While the lower court saw information transmitted in the various stages of BitTorrent filesharing that didn’t include the actual copyrighted file pieces as falling short of infringement, the IP court took a more holistic approach.
“Focusing solely on individual pieces that were subject to public transmission and requiring that each piece itself be playable and directly convey the essential features of the expression in order to find copyright infringement (public transmission rights) is a ‘can't see the forest for the trees’ approach that inevitably undermines the protection of public transmission rights,” the IP court said.

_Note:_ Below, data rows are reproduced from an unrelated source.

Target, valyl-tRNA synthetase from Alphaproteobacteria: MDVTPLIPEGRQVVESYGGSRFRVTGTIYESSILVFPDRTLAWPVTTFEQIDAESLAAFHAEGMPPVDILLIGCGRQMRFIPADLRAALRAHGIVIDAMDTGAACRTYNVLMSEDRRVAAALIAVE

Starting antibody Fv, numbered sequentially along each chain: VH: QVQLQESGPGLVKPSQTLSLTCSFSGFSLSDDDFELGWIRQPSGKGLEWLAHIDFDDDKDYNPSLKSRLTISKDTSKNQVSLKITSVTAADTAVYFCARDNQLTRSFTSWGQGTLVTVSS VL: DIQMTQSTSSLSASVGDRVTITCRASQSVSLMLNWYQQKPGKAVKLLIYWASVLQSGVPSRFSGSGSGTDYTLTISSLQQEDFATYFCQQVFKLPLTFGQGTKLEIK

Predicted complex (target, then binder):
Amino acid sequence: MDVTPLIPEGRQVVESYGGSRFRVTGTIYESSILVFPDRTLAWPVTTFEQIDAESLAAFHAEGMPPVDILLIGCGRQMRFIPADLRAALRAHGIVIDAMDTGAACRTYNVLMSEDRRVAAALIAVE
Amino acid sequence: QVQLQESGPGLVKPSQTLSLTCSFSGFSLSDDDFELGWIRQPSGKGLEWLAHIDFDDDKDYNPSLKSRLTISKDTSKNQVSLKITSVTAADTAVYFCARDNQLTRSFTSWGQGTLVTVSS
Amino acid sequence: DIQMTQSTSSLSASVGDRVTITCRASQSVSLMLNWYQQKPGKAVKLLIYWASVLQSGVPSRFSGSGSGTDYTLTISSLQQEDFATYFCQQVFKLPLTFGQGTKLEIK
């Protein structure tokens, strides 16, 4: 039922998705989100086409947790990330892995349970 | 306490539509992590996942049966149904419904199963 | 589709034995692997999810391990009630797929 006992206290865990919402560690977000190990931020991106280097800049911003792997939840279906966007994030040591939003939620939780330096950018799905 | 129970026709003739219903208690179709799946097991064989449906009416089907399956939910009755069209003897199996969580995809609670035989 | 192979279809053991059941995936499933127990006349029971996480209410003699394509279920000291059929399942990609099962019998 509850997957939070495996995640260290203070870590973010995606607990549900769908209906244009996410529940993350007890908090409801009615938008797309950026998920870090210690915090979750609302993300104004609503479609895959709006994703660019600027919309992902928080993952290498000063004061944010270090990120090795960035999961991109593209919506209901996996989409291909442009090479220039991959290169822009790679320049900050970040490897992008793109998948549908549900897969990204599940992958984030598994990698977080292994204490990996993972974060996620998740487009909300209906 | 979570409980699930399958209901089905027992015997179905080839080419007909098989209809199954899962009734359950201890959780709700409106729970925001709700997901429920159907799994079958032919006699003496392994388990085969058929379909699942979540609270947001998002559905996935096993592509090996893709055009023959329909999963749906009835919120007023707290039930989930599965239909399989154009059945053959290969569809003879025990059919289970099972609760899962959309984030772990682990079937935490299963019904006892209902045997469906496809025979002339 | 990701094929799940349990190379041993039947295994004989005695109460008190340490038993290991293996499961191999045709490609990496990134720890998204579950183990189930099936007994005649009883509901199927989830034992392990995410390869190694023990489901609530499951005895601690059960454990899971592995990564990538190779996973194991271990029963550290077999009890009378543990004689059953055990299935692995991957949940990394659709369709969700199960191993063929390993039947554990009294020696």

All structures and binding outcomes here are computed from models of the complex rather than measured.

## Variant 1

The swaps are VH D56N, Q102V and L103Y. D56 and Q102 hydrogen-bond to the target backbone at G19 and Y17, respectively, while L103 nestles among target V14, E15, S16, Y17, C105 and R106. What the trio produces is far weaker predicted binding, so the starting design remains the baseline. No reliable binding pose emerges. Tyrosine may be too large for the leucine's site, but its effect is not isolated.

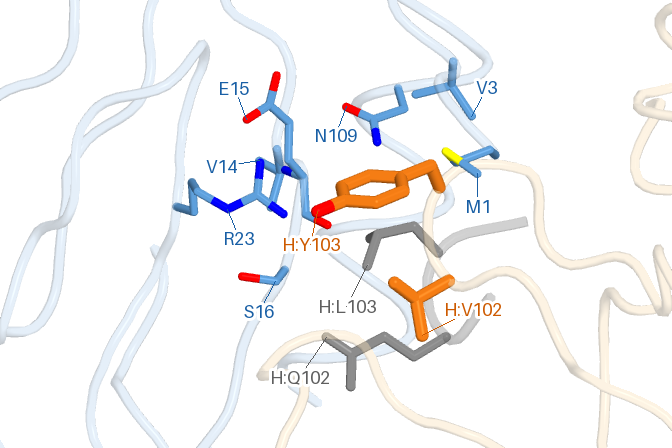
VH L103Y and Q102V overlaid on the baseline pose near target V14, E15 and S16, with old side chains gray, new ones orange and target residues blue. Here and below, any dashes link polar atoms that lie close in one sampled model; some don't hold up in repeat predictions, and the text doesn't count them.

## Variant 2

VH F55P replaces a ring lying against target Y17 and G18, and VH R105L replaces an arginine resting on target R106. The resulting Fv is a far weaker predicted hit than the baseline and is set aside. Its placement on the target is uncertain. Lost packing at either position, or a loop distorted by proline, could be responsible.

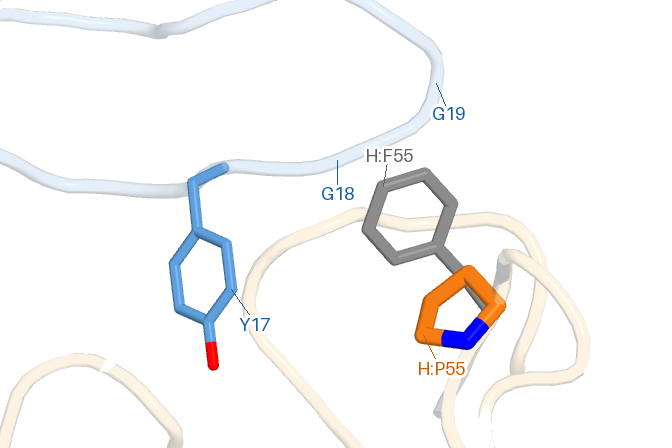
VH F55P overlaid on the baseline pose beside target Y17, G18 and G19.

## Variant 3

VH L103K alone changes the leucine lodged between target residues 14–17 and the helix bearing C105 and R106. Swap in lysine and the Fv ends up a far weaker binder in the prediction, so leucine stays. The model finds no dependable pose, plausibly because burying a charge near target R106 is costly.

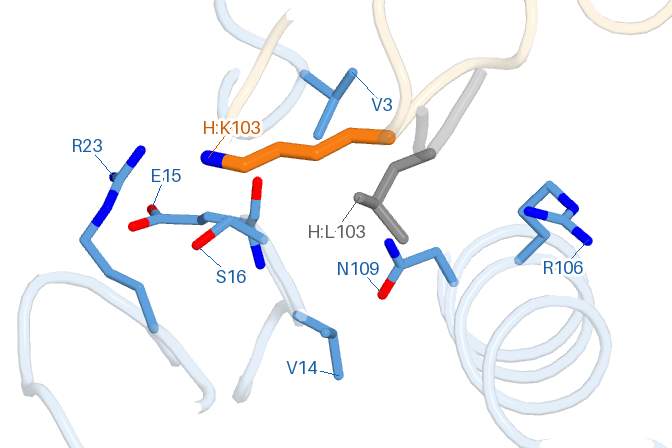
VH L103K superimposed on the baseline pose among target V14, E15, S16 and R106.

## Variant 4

Such a narrow reading of infringement means copyright holders “would be burdened with the significant task of having to continuously monitor the network in order to exercise their rights in accordance with the actual infringement situation,” the IP court said, which goes against the spirit of the amended ISP law, which aims to enable user identification so victims can seek appropriate remedies for their rights.
— User risk —
The IP court’s decision to weigh rights infringement over privacy and confidentiality in issuing filesharing user disclosure isn’t likely to impact damages per se.
In an April 2022 ruling on a similar adult content BitTorrent infringement case, the IP court put damages at around 20,000 yen ($133) to 60,000 yen per individual. The calculation was roughly derived by multiplying the download price charged by the content provider and the number of times it was downloaded.
While the court’s determination of individual financial cost may not amount to much, it also didn’t let off the hook users who claimed that they didn’t understand that downloading entailed taking part in a network of uploading those files.
Reasoning that downloaders were at least “aware or could have easily recognized” that they were simultaneously enabling the transmission, the court said they were “at least negligent in enabling the transmission of the files in question.”